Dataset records
▼
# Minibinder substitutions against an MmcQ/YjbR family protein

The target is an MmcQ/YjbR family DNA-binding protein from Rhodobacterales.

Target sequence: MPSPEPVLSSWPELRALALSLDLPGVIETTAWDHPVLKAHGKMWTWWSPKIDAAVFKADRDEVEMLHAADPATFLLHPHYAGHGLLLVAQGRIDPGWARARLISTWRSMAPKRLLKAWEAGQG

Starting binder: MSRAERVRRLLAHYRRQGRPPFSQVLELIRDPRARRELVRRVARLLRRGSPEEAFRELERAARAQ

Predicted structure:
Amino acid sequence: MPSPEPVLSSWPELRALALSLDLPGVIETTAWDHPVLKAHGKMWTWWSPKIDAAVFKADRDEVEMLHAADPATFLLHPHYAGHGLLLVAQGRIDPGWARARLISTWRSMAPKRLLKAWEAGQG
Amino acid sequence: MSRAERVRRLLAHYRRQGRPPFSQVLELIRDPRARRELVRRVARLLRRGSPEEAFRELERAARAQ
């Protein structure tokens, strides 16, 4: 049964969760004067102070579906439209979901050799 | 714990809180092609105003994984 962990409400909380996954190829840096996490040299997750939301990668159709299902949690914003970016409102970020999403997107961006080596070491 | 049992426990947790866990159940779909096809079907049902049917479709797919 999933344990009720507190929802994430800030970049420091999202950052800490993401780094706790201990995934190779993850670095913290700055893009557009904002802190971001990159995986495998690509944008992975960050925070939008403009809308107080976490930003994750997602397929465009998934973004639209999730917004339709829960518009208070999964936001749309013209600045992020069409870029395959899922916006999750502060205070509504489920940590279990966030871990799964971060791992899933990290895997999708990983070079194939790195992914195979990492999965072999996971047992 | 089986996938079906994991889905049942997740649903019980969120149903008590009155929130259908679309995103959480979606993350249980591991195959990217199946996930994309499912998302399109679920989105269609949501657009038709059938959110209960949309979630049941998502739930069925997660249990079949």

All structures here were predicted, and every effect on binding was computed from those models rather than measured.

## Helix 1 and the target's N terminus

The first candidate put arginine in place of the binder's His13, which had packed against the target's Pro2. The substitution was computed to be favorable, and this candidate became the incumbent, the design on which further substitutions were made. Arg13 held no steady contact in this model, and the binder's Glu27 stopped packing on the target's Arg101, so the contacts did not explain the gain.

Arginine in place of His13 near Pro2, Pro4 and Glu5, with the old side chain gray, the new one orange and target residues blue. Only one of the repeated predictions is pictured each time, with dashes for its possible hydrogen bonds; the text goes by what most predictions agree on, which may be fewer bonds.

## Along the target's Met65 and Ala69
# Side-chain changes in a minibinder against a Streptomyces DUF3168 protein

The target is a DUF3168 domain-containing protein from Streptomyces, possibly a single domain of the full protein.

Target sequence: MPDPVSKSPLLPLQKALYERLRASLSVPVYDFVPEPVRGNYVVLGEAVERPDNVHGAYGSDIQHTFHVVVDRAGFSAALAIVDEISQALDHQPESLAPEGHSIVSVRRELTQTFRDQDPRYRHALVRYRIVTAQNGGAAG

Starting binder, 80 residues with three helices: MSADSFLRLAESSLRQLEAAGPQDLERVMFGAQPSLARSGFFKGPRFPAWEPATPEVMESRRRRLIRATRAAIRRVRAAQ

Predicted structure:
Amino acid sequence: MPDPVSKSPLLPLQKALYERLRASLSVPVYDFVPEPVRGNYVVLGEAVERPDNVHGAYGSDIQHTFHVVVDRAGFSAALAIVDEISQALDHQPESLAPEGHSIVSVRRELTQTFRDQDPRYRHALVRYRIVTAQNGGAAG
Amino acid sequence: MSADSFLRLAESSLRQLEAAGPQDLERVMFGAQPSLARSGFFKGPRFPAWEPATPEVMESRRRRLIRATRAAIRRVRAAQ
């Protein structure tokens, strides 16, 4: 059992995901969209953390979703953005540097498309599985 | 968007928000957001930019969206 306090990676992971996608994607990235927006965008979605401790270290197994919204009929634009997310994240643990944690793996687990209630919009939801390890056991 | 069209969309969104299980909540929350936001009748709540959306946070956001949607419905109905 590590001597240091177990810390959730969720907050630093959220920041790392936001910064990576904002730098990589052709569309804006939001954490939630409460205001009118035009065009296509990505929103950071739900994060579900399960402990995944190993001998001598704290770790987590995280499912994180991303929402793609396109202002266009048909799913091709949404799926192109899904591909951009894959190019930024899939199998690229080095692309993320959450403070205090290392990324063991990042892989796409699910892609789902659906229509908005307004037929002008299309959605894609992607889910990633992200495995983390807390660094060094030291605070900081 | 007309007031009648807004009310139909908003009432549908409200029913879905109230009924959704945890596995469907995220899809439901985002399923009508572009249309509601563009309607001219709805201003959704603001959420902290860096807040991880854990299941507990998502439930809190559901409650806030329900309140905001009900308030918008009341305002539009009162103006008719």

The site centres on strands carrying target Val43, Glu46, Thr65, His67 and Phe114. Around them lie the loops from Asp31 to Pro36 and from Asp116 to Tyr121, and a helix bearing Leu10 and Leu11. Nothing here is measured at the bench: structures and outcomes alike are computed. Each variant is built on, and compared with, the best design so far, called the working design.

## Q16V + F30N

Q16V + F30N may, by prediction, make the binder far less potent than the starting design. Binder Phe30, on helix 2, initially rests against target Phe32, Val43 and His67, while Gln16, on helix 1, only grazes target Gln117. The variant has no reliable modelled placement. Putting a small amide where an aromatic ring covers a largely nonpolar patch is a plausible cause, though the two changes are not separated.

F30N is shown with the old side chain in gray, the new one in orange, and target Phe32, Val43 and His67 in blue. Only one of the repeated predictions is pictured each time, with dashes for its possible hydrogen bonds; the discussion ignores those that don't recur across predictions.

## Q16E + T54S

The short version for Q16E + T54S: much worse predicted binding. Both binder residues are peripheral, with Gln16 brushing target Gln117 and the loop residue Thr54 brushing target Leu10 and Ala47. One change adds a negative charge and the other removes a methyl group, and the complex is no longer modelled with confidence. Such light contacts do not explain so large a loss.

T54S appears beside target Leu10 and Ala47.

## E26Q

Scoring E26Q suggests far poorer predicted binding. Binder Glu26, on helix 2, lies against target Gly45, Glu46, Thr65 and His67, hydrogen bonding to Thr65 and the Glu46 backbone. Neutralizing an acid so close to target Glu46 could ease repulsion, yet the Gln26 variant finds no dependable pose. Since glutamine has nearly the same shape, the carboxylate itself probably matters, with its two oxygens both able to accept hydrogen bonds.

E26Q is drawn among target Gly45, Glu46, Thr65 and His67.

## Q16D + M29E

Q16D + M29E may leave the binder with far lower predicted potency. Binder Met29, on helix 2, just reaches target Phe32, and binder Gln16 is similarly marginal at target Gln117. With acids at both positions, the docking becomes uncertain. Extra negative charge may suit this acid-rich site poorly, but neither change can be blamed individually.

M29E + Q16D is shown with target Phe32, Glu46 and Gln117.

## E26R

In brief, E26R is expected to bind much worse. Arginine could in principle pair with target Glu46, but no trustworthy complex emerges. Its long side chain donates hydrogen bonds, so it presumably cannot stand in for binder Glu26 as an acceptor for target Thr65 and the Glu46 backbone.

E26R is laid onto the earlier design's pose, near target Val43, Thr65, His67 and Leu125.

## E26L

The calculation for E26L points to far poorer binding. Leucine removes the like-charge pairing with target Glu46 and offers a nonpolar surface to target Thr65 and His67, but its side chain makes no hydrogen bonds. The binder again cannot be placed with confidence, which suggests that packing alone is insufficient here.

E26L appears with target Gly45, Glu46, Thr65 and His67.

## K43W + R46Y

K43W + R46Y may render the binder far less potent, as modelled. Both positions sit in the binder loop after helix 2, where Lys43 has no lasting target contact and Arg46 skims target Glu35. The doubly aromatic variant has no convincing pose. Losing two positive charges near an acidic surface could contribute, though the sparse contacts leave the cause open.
▲
- _TASK TO CARRY OUT_:
Whenever a line of the data includes "family", copy that line.

- _SOLUTION BELOW_:
# Minibinder substitutions against an MmcQ/YjbR family protein
The target is an MmcQ/YjbR family DNA-binding protein from Rhodobacterales.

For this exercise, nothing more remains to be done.